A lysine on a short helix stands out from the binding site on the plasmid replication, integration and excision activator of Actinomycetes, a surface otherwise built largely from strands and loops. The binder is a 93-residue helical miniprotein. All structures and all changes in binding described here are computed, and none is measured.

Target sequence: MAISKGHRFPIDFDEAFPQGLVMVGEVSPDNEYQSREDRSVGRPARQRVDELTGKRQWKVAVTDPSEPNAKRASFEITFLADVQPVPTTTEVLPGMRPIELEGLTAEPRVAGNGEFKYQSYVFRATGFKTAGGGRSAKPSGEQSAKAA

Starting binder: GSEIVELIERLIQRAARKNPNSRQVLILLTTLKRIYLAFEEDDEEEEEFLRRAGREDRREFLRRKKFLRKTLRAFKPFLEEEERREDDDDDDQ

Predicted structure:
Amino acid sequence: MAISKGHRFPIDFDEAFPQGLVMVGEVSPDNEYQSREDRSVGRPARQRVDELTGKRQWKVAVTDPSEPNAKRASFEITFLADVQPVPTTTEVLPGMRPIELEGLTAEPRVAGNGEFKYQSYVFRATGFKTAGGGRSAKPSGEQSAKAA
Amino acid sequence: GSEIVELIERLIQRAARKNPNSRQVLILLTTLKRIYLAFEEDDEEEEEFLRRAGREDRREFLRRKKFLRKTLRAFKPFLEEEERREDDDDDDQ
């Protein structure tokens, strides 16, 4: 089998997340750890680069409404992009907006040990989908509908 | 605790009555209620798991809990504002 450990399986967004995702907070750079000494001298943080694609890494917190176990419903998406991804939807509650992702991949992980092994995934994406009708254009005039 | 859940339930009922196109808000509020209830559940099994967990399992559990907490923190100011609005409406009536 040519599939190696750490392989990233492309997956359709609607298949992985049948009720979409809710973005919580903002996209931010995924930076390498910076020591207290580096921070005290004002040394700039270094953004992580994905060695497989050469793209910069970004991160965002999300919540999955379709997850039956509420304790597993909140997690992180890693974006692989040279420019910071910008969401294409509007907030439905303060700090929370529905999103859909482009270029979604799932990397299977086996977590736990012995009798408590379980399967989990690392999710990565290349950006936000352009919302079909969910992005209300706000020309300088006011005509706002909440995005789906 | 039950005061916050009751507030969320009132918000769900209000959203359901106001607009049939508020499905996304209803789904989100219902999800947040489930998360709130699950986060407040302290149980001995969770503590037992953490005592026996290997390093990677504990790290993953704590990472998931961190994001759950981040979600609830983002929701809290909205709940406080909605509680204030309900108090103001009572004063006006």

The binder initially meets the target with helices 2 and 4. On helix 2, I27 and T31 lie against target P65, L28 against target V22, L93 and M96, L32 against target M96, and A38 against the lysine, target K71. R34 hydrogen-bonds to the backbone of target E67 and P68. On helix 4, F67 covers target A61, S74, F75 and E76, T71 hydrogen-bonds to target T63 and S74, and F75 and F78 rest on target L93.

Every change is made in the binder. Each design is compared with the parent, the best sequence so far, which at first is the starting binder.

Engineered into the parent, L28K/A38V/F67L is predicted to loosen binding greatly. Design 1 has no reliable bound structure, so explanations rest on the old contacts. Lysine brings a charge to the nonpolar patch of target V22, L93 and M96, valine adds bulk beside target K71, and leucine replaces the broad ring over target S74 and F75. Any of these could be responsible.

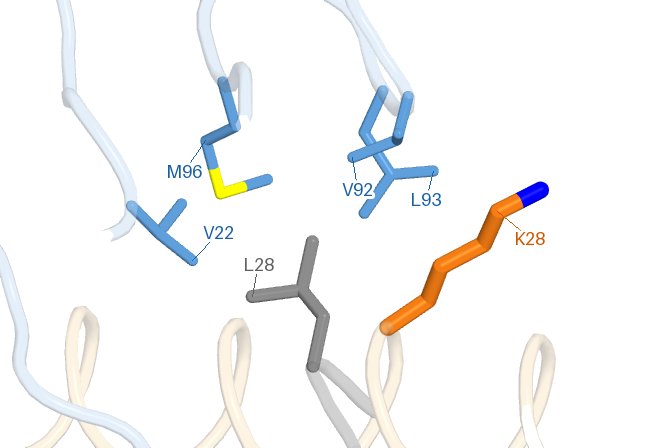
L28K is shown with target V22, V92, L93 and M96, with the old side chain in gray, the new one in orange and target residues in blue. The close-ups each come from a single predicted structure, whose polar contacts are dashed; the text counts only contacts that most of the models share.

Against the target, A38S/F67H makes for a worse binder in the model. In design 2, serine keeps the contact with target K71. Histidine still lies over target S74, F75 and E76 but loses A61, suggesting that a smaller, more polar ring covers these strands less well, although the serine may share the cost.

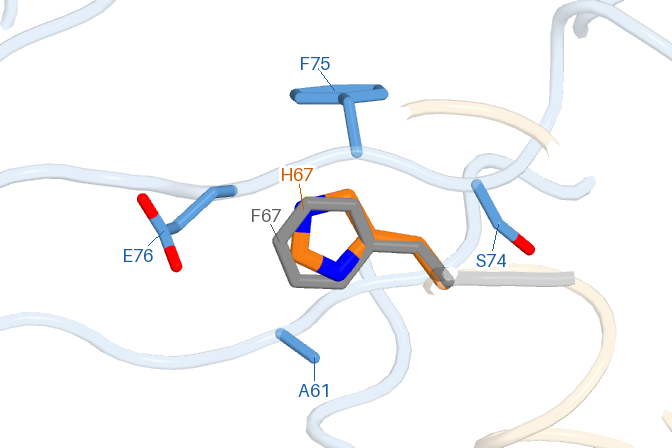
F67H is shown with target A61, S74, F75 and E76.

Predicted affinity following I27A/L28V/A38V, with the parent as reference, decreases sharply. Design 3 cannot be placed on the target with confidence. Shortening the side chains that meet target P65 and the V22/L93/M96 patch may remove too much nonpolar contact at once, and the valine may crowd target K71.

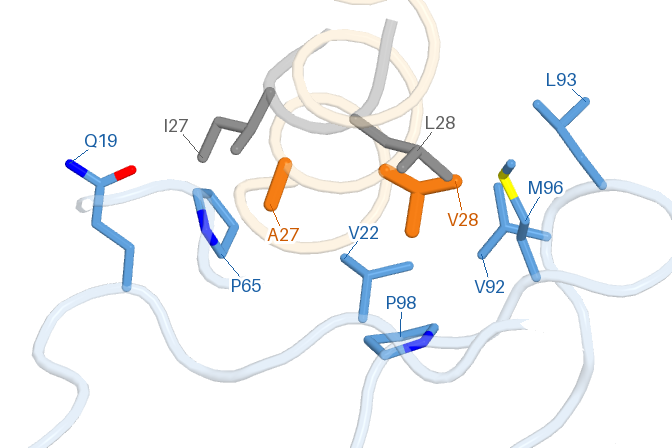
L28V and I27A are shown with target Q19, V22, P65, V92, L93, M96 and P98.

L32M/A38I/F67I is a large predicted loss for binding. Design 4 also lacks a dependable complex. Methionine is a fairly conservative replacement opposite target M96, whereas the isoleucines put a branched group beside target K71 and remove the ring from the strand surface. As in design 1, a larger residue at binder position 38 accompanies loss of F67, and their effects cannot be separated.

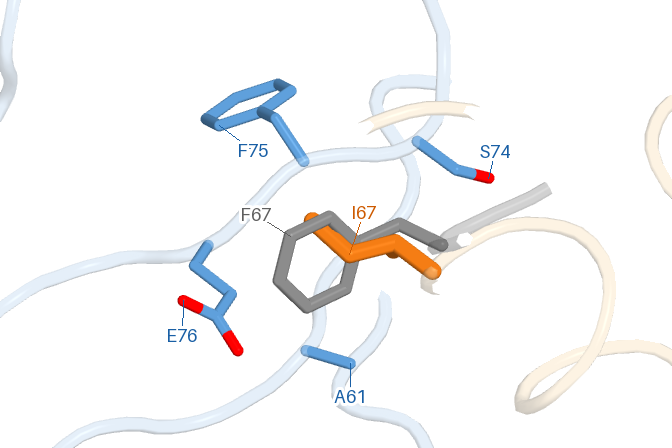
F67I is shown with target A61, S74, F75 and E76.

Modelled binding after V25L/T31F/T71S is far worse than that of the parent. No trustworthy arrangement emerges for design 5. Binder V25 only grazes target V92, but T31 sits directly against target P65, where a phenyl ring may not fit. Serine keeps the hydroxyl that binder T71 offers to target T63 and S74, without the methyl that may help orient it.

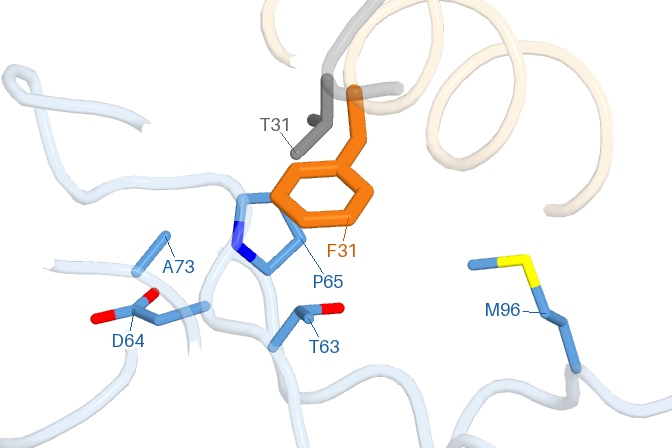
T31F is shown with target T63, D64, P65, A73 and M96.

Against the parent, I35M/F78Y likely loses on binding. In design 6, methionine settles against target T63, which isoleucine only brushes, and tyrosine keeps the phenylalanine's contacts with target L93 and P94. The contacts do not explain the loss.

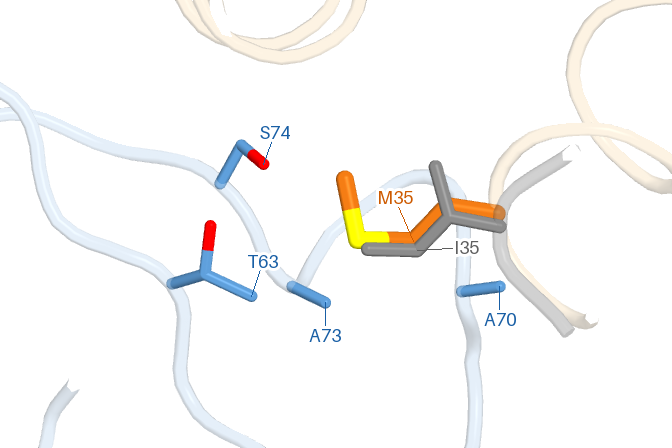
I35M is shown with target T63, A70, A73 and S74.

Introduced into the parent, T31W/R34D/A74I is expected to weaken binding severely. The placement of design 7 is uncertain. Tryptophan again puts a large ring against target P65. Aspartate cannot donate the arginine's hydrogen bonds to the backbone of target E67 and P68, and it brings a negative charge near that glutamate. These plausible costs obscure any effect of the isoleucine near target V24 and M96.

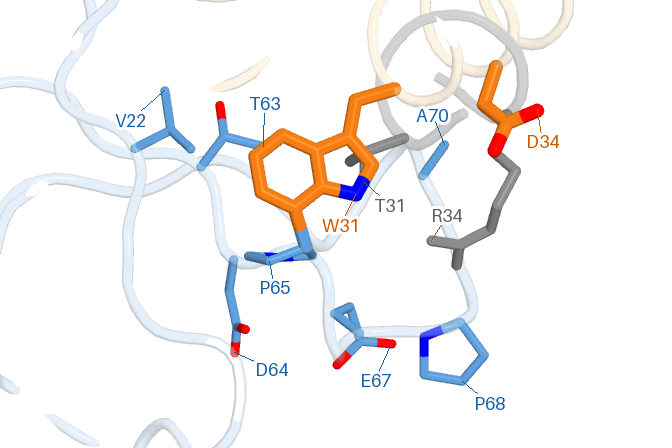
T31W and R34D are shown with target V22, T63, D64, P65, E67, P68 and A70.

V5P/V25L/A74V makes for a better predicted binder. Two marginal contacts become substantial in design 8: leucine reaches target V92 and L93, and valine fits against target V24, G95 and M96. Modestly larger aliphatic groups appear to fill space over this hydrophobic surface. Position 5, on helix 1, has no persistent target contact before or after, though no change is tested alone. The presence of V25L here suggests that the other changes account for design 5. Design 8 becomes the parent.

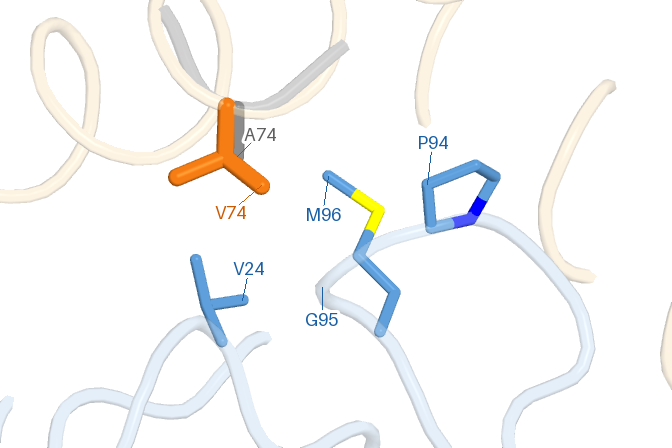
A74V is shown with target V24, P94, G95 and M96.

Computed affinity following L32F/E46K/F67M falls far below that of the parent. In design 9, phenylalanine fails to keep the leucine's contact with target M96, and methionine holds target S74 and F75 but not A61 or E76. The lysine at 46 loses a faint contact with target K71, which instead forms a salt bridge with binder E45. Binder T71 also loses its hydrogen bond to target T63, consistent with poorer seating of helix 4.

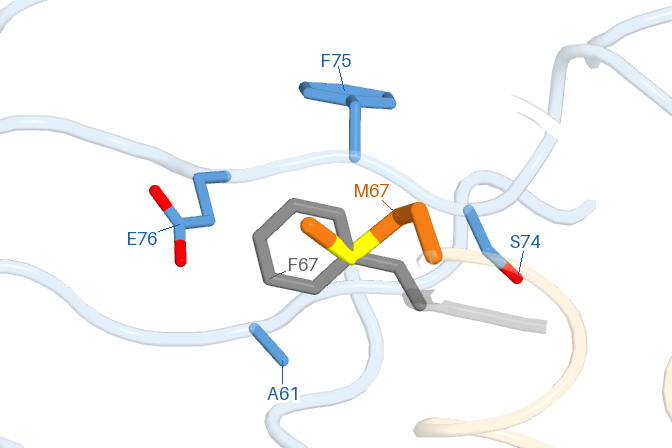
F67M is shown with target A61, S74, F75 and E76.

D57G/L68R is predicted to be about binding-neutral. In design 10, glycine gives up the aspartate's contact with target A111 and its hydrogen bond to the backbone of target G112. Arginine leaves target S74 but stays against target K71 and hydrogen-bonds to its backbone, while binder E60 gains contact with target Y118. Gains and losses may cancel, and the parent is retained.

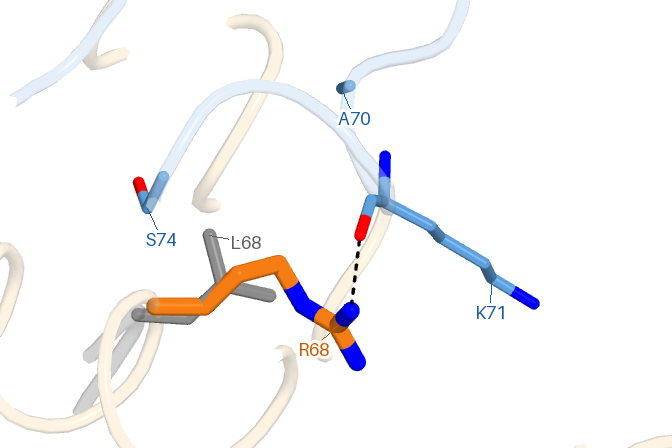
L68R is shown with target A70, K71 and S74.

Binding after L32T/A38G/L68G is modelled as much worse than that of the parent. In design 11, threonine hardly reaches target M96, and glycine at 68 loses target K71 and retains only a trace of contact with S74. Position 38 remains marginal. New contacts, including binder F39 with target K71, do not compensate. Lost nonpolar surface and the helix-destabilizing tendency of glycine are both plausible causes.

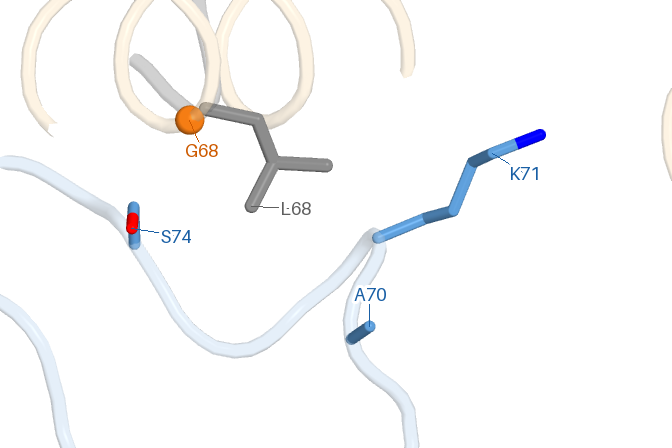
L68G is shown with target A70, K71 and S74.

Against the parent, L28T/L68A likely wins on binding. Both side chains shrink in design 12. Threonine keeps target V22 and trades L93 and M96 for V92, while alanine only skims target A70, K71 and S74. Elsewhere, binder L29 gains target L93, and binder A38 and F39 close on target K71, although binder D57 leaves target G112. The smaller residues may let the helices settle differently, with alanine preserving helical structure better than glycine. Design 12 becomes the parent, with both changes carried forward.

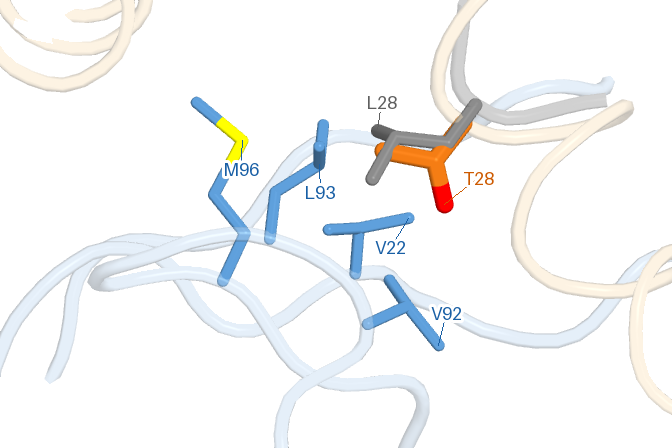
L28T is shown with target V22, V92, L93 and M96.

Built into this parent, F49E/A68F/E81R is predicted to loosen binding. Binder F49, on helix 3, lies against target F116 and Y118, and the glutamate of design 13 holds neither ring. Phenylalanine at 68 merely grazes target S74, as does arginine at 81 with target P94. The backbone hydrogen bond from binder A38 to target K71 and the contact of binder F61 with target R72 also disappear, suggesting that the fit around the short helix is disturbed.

========================================

**Description of the task**
Where a line above contains the word "covers", copy that line.

**Exercise output**
The binder initially meets the target with helices 2 and 4. On helix 2, I27 and T31 lie against target P65, L28 against target V22, L93 and M96, L32 against target M96, and A38 against the lysine, target K71. R34 hydrogen-bonds to the backbone of target E67 and P68. On helix 4, F67 covers target A61, S74, F75 and E76, T71 hydrogen-bonds to target T63 and S74, and F75 and F78 rest on target L93.
Against the target, A38S/F67H makes for a worse binder in the model. In design 2, serine keeps the contact with target K71. Histidine still lies over target S74, F75 and E76 but loses A61, suggesting that a smaller, more polar ring covers these strands less well, although the serine may share the cost.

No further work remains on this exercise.